Wer aber im übertragenen Sinne, einfach mal abheben will, der kann von den Ballonfahrern etwas lernen. Zum Aufsteigen des Heißluftballons füllt erwärmte Luft die Ballonhülle. Dabei wird der Gasbrenner immer wieder in Betrieb genommen, wenn das Gefährt zu sinken beginnt. Die heiße Luft trägt ihn dann wieder hinauf.

Aufsteigen und zu neuen Höhen gelangen, kann deshalb auch nur derjenige, in dem so ein Feuer brennt, eine Begeisterung, die ihn zu Höhenflügen animiert. Wer kein solches Feuer in sich hat, wird immer am Boden in den Niederungen des Alltags bleiben und niemals neue Dimensionen kennen lernen. Die Schwerkraft lässt ihn förmlich am Boden festkleben. Und es ist wahrlich nicht leicht die innere Schwerkraft, sprich Trägheit, zu überwinden und über sich hinaus zu wachsen.

Dazu kommt noch jede Menge Ballast, den Menschen mit sich herum schleppen, der sie hindert, das Leben leichter zunehmen und es sich und anderen leichter zu machen. Auch dafür ist die Ballonfahrt ein gutes Beispiel. Will man mit einem Gasballon aufsteigen, müssen zuerst die Halteseile gekappt werden, die ihn am Erdboden festhalten. Sind diese „Fesseln“ gelöst, steigt der, mit Helium gefüllte, Ballon nach oben, denn das Gas ist leichter als die Luft, die ihn umgibt. Um den Aufstieg noch zu beschleunigen, wird Ballast abgeworfen.

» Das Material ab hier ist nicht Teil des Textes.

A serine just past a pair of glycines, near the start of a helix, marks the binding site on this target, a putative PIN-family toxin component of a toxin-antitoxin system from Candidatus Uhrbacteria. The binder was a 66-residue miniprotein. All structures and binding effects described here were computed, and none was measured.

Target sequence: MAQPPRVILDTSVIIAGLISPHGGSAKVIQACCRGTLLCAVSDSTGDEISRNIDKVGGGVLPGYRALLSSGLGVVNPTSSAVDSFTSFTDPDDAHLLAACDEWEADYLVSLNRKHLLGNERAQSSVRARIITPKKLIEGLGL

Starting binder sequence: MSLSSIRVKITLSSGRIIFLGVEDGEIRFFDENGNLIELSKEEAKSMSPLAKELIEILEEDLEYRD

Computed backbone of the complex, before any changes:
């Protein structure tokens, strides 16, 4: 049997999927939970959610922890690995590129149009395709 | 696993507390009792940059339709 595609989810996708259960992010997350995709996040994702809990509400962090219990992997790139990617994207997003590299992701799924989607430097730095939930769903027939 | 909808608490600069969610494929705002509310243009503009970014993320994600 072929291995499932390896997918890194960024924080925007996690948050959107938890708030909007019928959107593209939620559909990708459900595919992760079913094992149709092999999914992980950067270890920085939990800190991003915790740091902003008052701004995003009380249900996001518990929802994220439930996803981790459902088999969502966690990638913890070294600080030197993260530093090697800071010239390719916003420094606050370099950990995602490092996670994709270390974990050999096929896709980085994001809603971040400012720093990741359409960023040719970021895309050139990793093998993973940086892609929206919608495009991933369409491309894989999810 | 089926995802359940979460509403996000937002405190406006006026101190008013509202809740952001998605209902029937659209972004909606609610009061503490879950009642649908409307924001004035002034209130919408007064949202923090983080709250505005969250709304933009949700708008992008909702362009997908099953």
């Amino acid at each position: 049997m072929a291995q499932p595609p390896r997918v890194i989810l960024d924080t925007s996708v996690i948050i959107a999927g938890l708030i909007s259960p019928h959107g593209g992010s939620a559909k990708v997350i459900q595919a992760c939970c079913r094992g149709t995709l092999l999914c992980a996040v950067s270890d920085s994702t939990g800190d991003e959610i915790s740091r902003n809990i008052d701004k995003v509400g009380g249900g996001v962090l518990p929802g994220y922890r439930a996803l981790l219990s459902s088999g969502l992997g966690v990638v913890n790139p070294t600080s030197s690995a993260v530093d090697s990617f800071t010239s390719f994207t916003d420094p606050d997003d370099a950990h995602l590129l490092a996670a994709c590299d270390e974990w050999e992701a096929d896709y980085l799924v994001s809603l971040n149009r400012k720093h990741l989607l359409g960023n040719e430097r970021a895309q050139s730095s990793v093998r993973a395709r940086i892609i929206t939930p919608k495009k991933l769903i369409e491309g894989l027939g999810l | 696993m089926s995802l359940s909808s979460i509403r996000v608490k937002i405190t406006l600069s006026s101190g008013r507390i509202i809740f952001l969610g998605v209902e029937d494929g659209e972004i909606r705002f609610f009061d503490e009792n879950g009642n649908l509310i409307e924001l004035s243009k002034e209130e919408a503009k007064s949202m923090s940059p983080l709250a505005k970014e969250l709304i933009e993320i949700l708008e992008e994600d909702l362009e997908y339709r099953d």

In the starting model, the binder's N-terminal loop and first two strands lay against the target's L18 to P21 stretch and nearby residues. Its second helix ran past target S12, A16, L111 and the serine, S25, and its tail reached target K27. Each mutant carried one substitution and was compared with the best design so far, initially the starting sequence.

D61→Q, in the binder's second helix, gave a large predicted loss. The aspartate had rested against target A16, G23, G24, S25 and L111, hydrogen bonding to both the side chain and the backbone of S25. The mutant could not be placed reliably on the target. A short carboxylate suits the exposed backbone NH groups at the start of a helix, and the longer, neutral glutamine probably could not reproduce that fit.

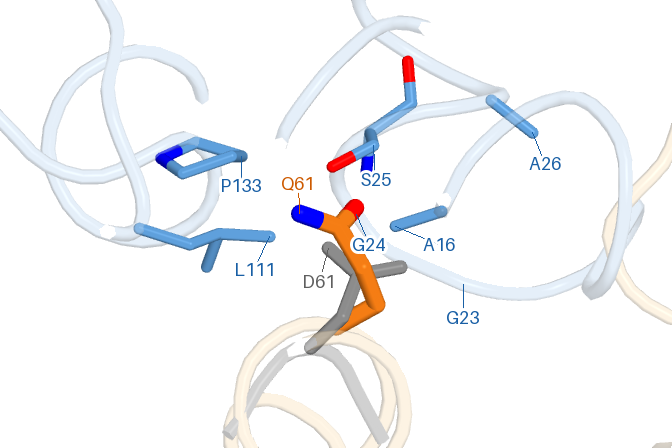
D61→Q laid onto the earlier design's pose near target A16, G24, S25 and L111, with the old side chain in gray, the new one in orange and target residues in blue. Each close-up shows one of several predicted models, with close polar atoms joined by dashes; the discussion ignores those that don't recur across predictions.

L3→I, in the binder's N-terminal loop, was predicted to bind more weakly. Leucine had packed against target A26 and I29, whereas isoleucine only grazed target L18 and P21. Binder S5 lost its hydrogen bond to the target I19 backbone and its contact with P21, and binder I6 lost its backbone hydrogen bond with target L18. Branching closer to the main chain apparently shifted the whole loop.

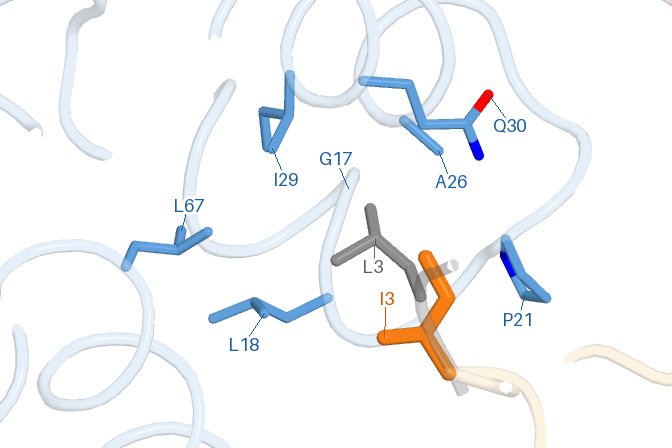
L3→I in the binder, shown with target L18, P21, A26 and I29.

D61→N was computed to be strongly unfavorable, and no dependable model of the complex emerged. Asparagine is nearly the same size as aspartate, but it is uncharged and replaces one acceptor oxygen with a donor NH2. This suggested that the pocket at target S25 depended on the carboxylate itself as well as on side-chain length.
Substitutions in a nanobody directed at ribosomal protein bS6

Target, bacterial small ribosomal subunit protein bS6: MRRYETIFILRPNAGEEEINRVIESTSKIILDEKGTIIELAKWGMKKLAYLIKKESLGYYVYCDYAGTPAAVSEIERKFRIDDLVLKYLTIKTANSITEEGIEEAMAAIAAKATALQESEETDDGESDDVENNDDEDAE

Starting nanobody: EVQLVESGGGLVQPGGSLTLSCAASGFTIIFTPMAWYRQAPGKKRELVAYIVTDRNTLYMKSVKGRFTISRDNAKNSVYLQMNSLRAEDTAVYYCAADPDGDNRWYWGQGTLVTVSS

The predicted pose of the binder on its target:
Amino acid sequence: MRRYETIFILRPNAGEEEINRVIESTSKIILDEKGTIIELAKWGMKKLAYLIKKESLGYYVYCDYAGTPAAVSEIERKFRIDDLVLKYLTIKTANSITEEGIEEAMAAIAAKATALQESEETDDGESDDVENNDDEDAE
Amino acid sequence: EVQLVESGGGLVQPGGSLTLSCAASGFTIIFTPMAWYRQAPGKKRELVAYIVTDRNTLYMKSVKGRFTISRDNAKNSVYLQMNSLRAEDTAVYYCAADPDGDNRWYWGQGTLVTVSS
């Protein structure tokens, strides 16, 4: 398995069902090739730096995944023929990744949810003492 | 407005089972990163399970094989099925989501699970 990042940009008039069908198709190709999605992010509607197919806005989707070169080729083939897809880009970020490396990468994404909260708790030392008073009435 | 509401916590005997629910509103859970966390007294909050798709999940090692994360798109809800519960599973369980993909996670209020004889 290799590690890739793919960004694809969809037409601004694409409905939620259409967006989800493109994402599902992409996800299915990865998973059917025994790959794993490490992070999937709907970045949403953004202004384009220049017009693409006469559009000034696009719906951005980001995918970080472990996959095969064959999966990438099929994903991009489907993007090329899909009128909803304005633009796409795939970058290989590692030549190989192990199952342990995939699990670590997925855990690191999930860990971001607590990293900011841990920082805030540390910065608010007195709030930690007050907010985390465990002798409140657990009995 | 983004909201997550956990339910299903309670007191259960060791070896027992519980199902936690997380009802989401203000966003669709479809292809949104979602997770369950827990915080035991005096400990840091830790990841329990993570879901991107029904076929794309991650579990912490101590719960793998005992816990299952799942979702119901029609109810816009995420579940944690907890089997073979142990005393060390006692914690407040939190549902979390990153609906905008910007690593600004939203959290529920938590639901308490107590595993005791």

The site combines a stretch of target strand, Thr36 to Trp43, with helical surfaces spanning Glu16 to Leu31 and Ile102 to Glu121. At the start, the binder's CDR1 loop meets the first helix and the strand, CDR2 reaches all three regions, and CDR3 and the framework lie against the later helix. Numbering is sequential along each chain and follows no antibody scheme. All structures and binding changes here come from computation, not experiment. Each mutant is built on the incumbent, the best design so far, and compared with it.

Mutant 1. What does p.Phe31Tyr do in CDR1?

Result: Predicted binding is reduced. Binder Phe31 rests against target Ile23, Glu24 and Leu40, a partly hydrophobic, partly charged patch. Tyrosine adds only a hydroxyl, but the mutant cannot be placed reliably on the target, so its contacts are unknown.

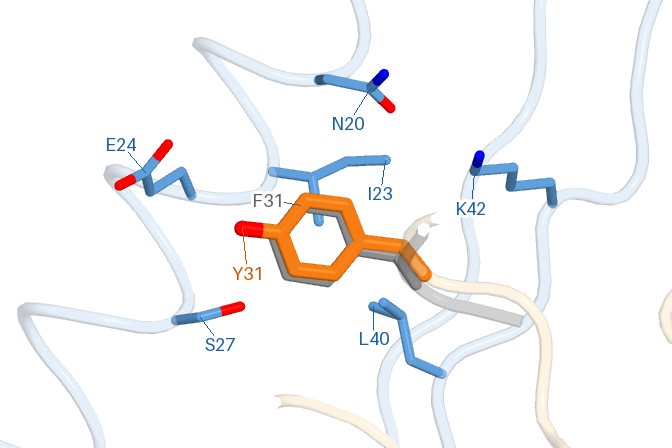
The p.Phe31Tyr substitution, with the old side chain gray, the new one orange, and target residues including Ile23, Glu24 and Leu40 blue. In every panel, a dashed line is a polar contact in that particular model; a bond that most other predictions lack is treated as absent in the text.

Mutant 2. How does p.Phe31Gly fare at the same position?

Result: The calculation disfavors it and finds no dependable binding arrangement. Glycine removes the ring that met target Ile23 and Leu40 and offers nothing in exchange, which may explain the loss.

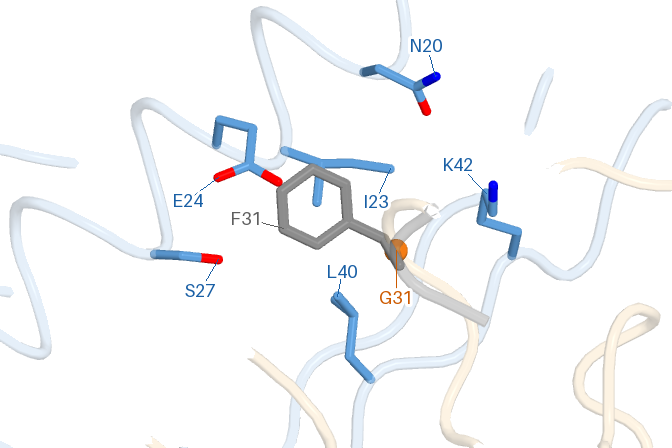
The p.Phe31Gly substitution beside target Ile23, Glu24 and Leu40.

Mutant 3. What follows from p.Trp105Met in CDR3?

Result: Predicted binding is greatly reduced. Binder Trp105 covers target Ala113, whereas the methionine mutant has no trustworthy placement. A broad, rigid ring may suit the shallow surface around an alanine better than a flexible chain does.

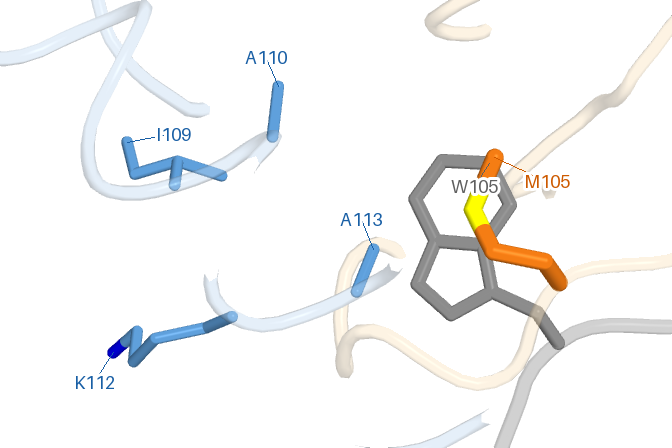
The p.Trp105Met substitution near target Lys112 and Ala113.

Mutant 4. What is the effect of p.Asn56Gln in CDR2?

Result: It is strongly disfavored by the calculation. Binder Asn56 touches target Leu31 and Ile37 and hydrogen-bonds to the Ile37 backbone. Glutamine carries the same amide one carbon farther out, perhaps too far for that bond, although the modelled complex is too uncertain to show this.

Darum gilt, wer abheben will, wer Abstand vom Alltag und seinen Problemen sucht, wer neue Herausforderungen sucht, der muss lernen, los zu lassen und sich zu befreien von den Dingen, die ihn binden. Er wird also allen unnützen Ballast abwerfen, alles, was ihn belastet und unfrei macht. So erst wird er ganz leicht und frei. Und vor allem muss das Feuer der Begeisterung neu entfacht werden, damit es die erkaltete Luft erwärmt.  So wird diese zum tragenden Medium werden. Der Mensch erhält einen neuen Blick und eine andere Perspektive, das aber macht sein Herz weit.